712,000 people tuned in to watch the film at 9pm last night, up more than 50% on the channel’s average over the last year of 470,000 viewers according to Broadcasters’ Audience Research Board.
Amal Fashanu, whose uncle, Justin Fashanu, was the only-ever openly gay player in the UK, questioned figures from the game on why no British professional footballer has come out since.
Justin Fashanu’s niece helped launched the Justin Campaign on 19 February 2010, which would have been the former Norwich City player’s 49th birthday.
A spokesperson for the Campaign said today: “Football still has a very long way to go in properly dealing with the problems of homophobia, biphobia and transphobia within the sport. However, the more the issue is discussed and is brought out of the closet, the easier it will be to address the problems.”
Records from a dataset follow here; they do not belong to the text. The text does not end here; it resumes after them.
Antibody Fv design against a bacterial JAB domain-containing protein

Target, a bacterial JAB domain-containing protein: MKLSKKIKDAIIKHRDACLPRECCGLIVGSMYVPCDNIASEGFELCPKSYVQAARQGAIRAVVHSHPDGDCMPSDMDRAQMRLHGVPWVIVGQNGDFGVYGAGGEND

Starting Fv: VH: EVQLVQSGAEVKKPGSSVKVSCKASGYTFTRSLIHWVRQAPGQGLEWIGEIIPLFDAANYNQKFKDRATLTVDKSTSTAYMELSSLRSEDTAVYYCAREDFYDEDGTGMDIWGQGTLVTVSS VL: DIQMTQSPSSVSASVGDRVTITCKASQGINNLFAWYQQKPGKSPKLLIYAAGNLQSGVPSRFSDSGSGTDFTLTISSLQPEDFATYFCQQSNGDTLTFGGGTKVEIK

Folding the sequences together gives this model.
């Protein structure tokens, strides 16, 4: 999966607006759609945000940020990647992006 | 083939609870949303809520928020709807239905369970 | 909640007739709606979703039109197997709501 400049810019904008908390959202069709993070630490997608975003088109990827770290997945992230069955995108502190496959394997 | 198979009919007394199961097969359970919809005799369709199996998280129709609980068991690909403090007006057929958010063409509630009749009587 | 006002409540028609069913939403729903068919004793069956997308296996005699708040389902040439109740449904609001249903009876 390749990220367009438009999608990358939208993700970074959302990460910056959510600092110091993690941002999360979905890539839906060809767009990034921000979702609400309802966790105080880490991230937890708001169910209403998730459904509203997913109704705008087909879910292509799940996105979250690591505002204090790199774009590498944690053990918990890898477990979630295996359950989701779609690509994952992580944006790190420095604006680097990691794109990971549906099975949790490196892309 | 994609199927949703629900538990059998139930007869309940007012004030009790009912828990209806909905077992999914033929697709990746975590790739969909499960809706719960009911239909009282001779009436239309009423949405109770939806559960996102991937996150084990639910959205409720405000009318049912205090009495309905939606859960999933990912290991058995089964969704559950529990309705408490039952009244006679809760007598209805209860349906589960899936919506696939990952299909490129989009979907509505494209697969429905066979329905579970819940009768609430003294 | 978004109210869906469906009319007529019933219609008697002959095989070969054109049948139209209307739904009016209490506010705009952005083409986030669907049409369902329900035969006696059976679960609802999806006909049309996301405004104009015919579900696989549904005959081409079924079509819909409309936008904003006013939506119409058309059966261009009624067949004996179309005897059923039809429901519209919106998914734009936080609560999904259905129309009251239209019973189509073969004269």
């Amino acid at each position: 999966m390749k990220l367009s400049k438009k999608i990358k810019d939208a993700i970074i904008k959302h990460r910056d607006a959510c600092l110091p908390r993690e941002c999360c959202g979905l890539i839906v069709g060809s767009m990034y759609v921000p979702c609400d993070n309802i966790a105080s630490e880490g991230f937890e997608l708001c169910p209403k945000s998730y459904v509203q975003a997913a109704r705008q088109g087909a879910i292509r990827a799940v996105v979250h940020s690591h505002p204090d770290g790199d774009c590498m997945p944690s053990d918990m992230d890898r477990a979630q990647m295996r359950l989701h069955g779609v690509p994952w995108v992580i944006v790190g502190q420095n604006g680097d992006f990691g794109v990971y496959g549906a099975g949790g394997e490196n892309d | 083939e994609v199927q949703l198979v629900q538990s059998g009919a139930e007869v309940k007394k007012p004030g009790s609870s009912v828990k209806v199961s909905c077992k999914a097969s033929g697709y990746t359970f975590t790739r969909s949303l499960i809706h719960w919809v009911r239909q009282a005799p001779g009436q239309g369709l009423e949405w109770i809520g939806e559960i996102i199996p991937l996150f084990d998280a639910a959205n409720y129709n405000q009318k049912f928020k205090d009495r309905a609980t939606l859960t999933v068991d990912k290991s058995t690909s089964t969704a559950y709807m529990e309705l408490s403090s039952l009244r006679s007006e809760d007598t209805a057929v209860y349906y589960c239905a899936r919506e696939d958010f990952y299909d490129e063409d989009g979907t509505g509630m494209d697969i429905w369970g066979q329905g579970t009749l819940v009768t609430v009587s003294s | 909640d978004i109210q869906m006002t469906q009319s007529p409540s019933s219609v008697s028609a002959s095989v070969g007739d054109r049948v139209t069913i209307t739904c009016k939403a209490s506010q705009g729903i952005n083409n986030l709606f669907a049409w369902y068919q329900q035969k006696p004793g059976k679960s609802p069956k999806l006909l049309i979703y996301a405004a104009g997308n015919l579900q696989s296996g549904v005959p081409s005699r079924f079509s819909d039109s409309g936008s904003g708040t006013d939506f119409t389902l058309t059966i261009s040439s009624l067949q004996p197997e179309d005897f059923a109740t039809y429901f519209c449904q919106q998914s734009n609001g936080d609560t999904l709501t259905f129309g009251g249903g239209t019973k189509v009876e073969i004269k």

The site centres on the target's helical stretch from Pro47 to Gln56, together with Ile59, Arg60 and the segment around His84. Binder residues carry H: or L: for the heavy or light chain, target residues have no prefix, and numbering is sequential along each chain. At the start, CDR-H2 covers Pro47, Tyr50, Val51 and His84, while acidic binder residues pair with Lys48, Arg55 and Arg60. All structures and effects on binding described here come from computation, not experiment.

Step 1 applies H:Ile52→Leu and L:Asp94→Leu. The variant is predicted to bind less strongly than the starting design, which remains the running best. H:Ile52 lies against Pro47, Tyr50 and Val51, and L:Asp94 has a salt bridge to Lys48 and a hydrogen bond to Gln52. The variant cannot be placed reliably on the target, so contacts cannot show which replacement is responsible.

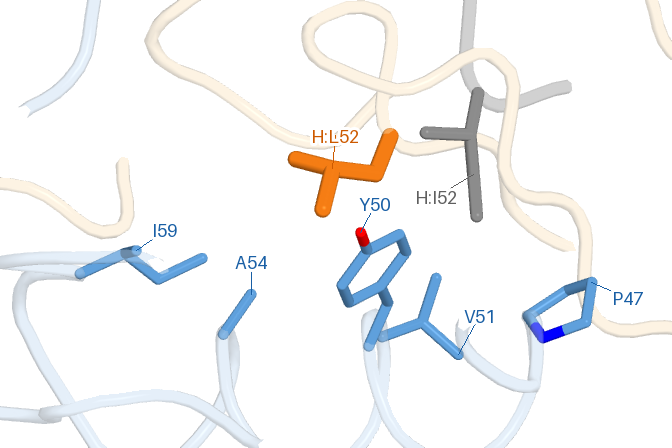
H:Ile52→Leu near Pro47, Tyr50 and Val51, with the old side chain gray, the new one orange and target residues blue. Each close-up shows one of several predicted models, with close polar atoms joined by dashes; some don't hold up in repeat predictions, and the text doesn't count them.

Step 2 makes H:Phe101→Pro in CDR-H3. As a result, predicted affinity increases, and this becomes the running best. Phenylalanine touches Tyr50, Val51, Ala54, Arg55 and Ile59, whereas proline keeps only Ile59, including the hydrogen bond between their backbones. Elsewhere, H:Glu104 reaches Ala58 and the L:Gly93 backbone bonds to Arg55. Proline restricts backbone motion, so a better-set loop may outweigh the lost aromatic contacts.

“The Justin Campaign is proud to be working with The FA and a number of Premier League and Football League clubs on the forthcoming Football v Homophobia initiative, which takes places from February 18th – 26th. “
“The fact that we are now working in partnership with major organisations and clubs in the game shows how far we have come. We hope that the momentum increases and we can finally reach a time when sexuality is no longer a barrier to being a footballer or a fan.”
The film included emotional interviews with Justin’s brother and Amal’s father, John Fashanu.
John Fashanu’s critical comments in the press following his brother’s coming out and ensuing media interest in his life came as revelations for the 22-year-old.
In another part of the film, Fashanu spoke with Queen’s Park Rangers captain Joey Barton, who revealed his uncle is gay and said he felt sorry for those players who were not comfortable discussing homosexuality.
Openly gay former NBA basketball player, John Amaechi, told Fashanu: “Football is run by a group of straight, white, old men. Football is clearly not that comfortable with women in board rooms, clearly not that comfortable with black people in management positions. And so, when it comes to gay people, that just blows their mind.”